The problem data, user settings and workspace variables are all stored in a top level Solver type. First define an empty Solver:

solver  = Clarabel.Solver()

Then provide the solver with problem data using

Clarabel.setup!(solver, P, q, A, b, cones, settings)

This takes an internal copy of all data parameters and initializes internal variables and other objects in the solver. The final settings argument is optional.

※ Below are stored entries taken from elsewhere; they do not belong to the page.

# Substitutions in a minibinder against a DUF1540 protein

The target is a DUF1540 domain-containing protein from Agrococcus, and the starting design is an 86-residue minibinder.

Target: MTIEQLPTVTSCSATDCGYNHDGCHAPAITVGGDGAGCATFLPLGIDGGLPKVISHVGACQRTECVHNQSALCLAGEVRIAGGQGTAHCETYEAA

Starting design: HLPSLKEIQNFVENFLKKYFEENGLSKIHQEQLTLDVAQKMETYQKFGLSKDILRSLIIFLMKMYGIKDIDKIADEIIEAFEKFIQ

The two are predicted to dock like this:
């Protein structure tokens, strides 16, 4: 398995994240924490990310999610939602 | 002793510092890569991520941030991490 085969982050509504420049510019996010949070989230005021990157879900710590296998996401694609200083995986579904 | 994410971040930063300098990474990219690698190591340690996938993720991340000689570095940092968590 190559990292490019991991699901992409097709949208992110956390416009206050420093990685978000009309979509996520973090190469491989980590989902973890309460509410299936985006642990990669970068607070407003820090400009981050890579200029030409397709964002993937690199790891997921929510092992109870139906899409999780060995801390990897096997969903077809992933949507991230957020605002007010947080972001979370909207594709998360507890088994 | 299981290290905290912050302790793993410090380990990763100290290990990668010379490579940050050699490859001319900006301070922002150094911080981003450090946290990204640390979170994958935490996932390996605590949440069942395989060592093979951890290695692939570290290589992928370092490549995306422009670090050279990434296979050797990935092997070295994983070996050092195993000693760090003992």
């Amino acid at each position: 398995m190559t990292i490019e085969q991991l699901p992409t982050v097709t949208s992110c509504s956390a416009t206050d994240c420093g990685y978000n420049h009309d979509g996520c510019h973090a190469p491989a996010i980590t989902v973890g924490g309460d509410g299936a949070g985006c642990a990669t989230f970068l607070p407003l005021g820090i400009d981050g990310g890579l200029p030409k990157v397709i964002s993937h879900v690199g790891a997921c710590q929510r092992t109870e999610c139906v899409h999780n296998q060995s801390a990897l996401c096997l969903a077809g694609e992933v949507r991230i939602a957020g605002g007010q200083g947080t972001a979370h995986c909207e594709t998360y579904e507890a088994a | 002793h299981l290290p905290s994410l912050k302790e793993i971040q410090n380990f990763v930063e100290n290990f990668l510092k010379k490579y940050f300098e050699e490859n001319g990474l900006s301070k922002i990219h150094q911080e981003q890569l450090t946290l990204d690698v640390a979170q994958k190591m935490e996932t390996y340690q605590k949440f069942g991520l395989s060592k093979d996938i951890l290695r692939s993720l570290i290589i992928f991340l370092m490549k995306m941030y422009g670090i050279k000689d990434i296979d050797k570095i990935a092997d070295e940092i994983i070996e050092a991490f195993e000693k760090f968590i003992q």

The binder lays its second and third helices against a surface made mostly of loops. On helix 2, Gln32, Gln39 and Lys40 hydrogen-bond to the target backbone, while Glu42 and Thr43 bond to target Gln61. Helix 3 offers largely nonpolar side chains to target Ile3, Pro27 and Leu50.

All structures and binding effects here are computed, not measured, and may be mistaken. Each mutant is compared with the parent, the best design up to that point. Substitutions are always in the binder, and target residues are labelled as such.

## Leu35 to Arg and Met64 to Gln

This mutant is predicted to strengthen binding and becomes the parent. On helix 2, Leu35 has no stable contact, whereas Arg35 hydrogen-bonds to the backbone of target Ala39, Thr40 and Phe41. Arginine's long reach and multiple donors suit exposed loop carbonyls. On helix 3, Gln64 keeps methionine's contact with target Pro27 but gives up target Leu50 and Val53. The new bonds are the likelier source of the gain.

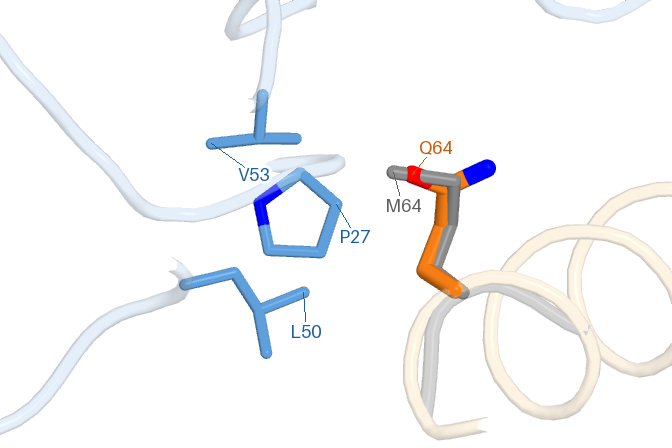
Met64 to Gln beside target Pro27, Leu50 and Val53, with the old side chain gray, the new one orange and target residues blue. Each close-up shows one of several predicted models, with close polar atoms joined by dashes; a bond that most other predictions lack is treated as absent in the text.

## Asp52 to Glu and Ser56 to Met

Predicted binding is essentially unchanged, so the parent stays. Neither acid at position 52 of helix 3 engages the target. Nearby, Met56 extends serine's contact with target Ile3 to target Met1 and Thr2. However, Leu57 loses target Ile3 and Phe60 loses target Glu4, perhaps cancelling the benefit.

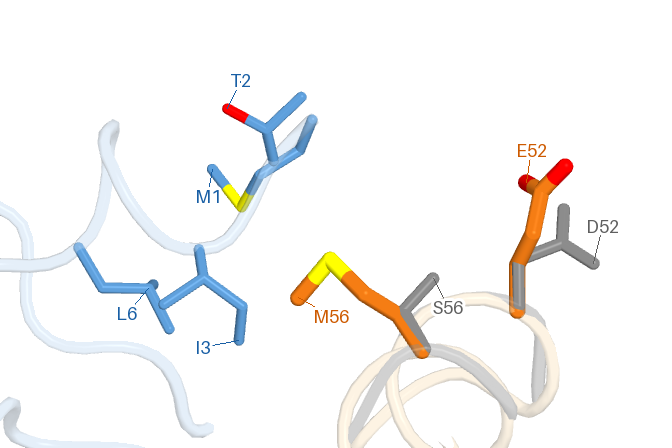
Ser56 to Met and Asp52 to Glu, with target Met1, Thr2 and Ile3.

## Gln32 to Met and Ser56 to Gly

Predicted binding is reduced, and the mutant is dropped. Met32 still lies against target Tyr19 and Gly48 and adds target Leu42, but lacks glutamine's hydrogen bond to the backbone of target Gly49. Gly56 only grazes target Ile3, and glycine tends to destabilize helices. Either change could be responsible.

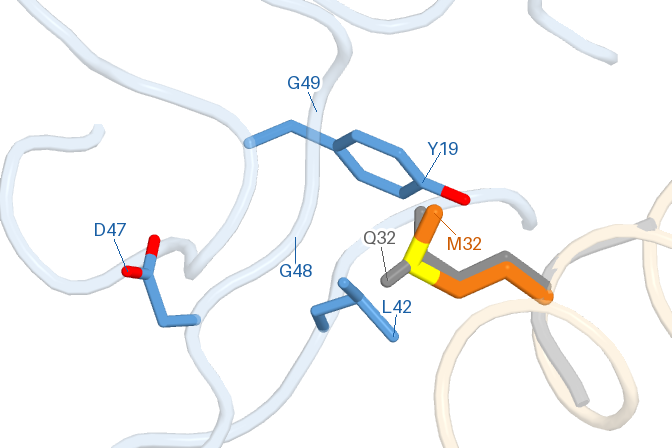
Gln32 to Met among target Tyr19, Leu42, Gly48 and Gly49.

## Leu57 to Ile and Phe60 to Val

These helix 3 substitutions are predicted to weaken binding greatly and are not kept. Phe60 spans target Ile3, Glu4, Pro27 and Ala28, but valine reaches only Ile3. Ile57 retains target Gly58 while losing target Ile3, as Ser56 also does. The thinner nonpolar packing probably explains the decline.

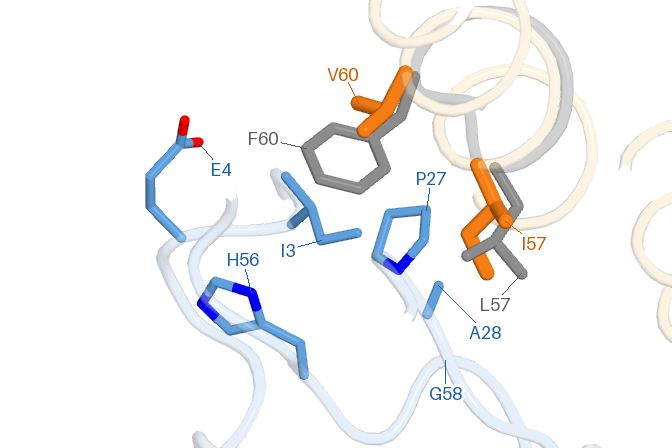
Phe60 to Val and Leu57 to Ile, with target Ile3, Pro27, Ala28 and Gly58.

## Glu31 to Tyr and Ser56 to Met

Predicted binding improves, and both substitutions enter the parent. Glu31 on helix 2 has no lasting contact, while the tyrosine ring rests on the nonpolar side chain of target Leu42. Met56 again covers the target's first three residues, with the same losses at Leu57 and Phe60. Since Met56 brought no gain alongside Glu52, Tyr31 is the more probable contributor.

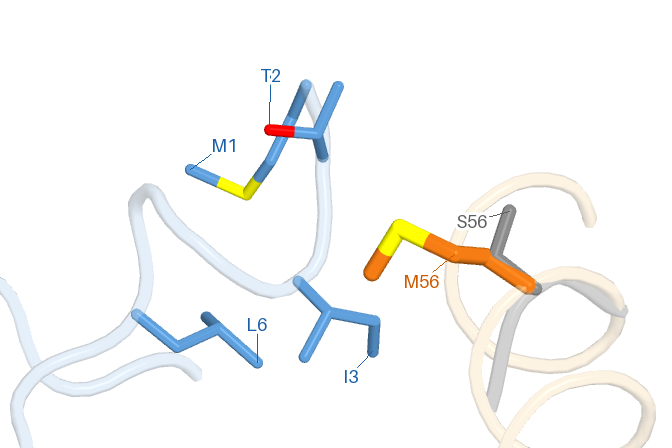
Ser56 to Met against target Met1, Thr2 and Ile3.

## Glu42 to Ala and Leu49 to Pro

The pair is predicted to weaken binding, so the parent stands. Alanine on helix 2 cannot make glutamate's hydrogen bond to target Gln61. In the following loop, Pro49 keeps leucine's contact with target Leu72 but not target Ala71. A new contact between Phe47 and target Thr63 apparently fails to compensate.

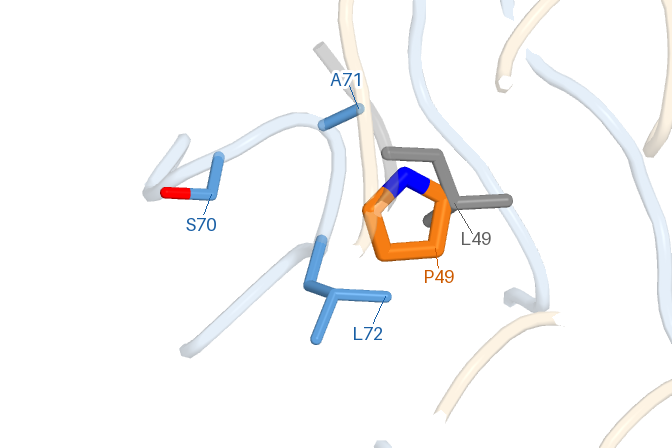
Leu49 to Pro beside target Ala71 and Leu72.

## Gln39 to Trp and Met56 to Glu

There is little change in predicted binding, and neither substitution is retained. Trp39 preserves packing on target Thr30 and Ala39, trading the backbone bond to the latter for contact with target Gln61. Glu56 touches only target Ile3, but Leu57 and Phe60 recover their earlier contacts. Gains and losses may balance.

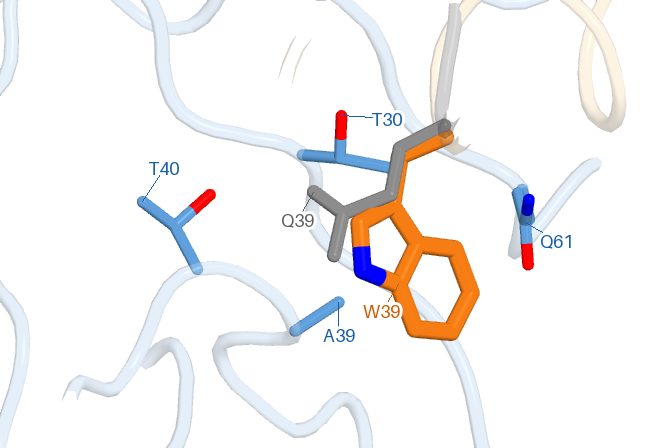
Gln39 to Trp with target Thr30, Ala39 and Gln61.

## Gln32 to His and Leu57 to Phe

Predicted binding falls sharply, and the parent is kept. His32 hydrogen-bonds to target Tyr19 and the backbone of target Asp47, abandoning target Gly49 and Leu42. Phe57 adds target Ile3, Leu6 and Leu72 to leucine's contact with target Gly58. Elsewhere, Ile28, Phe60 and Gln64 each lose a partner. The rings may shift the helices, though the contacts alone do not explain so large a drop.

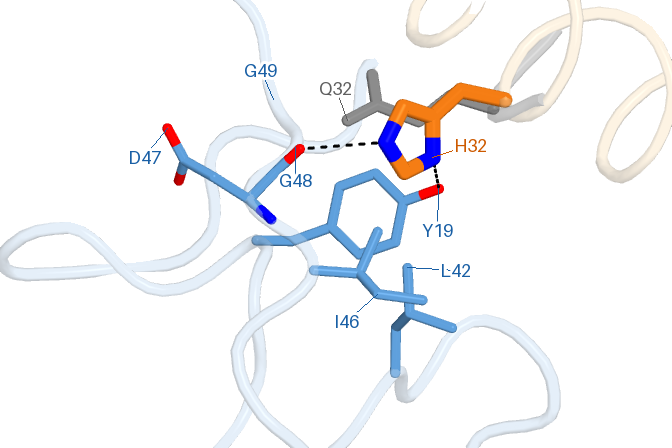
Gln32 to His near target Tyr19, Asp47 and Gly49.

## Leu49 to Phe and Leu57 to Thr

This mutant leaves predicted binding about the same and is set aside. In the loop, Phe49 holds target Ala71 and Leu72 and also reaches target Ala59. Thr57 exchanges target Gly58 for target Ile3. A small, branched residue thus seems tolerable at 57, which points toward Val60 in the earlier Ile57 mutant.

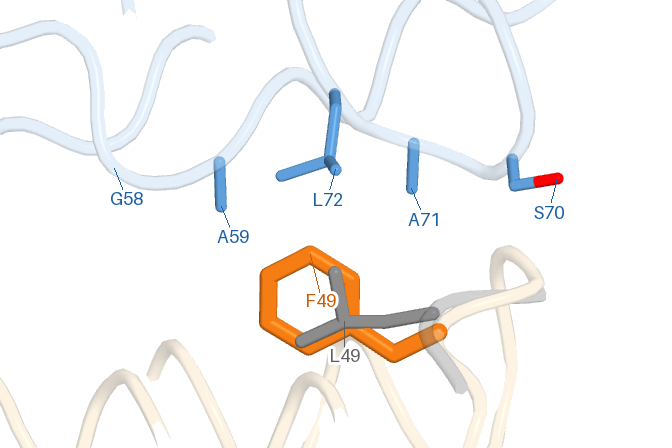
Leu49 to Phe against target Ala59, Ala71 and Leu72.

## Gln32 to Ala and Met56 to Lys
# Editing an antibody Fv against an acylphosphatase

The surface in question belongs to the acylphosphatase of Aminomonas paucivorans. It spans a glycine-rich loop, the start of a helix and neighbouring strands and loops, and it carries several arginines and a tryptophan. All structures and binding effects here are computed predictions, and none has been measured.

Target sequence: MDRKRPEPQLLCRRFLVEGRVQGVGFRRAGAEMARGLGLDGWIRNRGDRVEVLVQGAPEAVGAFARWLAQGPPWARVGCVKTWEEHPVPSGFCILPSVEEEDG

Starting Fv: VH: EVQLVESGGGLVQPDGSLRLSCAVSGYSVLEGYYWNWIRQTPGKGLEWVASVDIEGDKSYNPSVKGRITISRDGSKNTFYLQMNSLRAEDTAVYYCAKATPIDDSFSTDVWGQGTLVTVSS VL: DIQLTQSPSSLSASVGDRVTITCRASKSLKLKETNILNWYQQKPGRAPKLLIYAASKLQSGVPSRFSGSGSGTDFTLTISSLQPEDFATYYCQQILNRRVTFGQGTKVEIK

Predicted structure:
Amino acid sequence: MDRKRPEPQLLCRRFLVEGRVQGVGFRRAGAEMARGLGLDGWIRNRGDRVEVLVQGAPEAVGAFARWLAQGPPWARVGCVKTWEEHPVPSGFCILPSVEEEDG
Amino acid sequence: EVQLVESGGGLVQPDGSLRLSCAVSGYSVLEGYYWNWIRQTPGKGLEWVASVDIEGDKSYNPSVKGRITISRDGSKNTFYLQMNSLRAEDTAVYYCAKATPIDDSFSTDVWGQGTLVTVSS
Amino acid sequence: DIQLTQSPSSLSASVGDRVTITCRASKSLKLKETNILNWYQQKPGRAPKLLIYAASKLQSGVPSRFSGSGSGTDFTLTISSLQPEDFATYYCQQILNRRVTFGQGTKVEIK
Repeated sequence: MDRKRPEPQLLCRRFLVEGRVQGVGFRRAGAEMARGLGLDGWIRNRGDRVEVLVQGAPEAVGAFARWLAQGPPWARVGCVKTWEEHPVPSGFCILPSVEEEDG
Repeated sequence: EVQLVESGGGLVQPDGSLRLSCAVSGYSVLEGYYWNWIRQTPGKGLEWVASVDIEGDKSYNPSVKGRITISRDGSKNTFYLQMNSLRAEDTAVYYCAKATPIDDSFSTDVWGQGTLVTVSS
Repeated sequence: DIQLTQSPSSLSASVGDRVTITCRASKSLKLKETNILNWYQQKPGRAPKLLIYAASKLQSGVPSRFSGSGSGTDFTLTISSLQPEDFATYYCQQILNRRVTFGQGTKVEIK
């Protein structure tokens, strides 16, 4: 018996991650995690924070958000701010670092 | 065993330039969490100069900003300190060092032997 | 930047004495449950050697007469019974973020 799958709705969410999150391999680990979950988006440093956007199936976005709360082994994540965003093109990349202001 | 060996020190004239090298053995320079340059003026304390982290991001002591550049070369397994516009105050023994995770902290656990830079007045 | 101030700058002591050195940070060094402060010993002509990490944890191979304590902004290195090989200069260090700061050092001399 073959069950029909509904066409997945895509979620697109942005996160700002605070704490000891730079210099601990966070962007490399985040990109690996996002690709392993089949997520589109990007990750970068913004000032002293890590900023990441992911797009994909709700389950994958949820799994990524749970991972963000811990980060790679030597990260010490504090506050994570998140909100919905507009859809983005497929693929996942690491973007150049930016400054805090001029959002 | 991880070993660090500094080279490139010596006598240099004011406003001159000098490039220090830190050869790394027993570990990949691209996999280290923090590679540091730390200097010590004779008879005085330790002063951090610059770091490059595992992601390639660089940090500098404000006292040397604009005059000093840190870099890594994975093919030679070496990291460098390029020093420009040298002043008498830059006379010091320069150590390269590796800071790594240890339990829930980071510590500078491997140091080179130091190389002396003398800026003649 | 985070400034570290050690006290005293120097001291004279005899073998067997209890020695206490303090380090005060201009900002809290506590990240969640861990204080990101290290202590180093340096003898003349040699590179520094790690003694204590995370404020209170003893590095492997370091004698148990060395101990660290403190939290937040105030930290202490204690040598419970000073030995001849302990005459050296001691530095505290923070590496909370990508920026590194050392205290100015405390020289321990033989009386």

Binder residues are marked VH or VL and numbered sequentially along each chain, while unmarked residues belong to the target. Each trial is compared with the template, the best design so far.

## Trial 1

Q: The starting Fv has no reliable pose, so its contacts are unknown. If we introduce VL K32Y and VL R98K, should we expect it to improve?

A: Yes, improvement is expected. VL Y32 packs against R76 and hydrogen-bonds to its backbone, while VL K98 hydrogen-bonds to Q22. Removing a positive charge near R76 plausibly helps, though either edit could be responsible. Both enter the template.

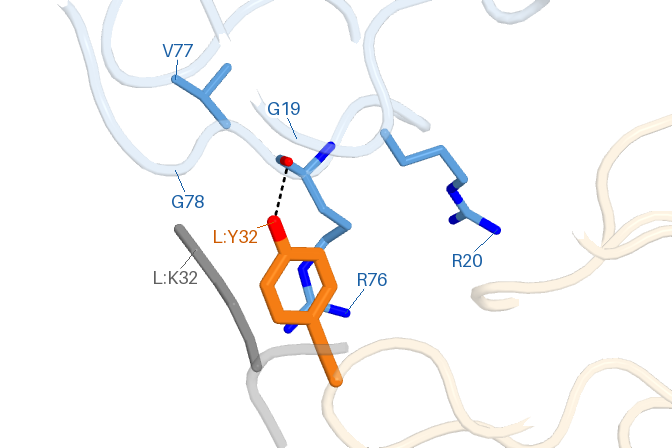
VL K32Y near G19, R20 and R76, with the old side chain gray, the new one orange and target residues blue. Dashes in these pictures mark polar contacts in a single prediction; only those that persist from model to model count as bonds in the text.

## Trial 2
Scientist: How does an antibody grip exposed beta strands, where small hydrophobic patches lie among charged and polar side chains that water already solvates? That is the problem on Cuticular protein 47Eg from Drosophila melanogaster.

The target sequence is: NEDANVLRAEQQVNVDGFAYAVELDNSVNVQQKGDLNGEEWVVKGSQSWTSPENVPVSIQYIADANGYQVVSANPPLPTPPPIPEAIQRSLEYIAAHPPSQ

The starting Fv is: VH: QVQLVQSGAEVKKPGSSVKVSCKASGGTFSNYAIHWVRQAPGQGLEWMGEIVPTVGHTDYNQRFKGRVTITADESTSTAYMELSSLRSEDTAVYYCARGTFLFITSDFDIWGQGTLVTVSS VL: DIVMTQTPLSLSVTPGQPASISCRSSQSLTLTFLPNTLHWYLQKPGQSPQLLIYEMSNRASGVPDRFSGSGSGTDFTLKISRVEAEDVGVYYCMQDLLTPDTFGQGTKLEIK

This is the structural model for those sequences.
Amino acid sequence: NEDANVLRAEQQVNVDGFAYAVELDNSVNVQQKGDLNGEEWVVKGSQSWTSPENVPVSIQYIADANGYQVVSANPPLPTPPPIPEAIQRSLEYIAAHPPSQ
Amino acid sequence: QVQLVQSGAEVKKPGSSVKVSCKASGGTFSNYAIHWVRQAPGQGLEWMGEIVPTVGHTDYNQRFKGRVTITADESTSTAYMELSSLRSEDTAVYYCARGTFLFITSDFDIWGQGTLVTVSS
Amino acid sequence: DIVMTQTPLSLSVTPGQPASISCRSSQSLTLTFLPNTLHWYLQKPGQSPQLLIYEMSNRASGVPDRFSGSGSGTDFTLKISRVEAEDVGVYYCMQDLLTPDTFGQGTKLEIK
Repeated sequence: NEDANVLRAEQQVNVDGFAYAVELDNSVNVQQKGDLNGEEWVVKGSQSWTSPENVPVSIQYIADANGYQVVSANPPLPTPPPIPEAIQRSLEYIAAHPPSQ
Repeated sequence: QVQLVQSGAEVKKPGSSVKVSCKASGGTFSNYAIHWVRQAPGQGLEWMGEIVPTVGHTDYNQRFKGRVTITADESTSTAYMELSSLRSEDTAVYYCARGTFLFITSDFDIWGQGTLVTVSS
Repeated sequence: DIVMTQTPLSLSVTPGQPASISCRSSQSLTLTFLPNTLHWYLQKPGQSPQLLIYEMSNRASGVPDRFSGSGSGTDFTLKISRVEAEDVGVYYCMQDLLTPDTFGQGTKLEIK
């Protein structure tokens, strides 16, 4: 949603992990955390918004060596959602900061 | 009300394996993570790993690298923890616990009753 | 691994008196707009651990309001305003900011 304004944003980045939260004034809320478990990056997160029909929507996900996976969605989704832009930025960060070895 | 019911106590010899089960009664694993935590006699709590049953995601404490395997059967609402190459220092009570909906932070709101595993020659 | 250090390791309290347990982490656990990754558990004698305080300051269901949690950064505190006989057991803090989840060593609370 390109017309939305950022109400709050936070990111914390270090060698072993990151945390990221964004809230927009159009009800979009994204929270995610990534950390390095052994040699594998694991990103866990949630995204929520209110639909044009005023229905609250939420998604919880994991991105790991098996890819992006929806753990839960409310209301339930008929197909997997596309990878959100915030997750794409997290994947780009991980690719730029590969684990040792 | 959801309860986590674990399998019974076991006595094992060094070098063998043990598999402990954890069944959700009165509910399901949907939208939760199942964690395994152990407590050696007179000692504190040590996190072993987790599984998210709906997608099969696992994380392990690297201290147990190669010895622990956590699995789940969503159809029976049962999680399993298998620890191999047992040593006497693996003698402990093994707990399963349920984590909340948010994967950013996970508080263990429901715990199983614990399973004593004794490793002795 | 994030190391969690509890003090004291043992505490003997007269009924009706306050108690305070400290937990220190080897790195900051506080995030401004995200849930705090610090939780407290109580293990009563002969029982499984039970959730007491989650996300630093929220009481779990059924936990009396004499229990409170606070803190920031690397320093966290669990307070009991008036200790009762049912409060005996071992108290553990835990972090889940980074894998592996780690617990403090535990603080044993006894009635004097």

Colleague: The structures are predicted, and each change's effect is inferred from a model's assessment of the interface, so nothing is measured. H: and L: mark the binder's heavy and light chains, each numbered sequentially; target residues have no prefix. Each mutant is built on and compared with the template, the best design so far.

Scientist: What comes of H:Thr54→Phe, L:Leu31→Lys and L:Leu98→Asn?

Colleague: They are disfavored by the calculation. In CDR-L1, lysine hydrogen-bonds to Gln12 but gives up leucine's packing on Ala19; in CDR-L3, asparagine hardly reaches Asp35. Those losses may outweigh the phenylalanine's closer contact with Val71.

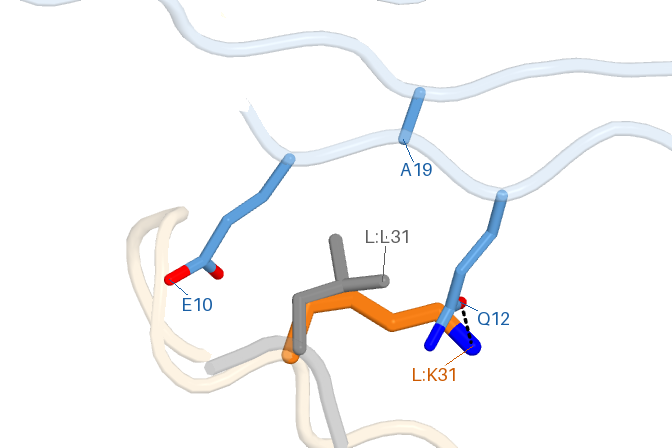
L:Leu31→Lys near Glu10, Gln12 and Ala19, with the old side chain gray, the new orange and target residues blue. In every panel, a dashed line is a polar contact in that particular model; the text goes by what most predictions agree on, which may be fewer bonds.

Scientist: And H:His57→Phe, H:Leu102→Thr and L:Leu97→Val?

Now you can solve your problem using:

solution = Clarabel.solve!(solver)


Once the solver algorithm terminates you can inspect the solution using the solution object. The primal solution will be in solution.x and the dual solution in solution.z. The outcome of the solve is specified in solution.status and will be one of the following :

Status Codes

Status CodeDescription
SOLVEDSolver terminated with a solution.
PRIMAL_INFEASIBLEProblem is primal infeasible. Solution returned is a certificate of primal infeasibility.
DUAL_INFEASIBLEProblem is dual infeasible. Solution returned is a certificate of dual infeasibility.
ALMOST_SOLVEDSolver terminated with a solution (reduced accuracy).
ALMOST_PRIMAL_INFEASIBLEProblem is primal infeasible. Solution returned is a certificate of primal infeasibility (reduced accuracy).
ALMOST_DUAL_INFEASIBLEProblem is dual infeasible. Solution returned is a certificate of dual infeasibility (reduced accuracy).
MAX_ITERATIONSIteration limit reached before solution or infeasibility certificate found.
MAX_TIMETime limit reached before solution or infeasibility certificate found.
NUMERICAL_ERRORSolver terminated with a numerical error.
INSUFFICIENT_PROGRESSSolver terminated due to lack of progress.

The total solution time (include combined setup! and solve! times) is given in solution.solve_time. Detailed information about the solve time and memory allocation can be found in the solver's timer field.


Be careful to retrieve solver solutions from the solution that is returned by the solver, or directly from a solver object from the solver.solution field. Do not use the solver.variables, since these have both homogenization and equilibration scaling applied and therefore do not solve the optimization problem posed to the solver.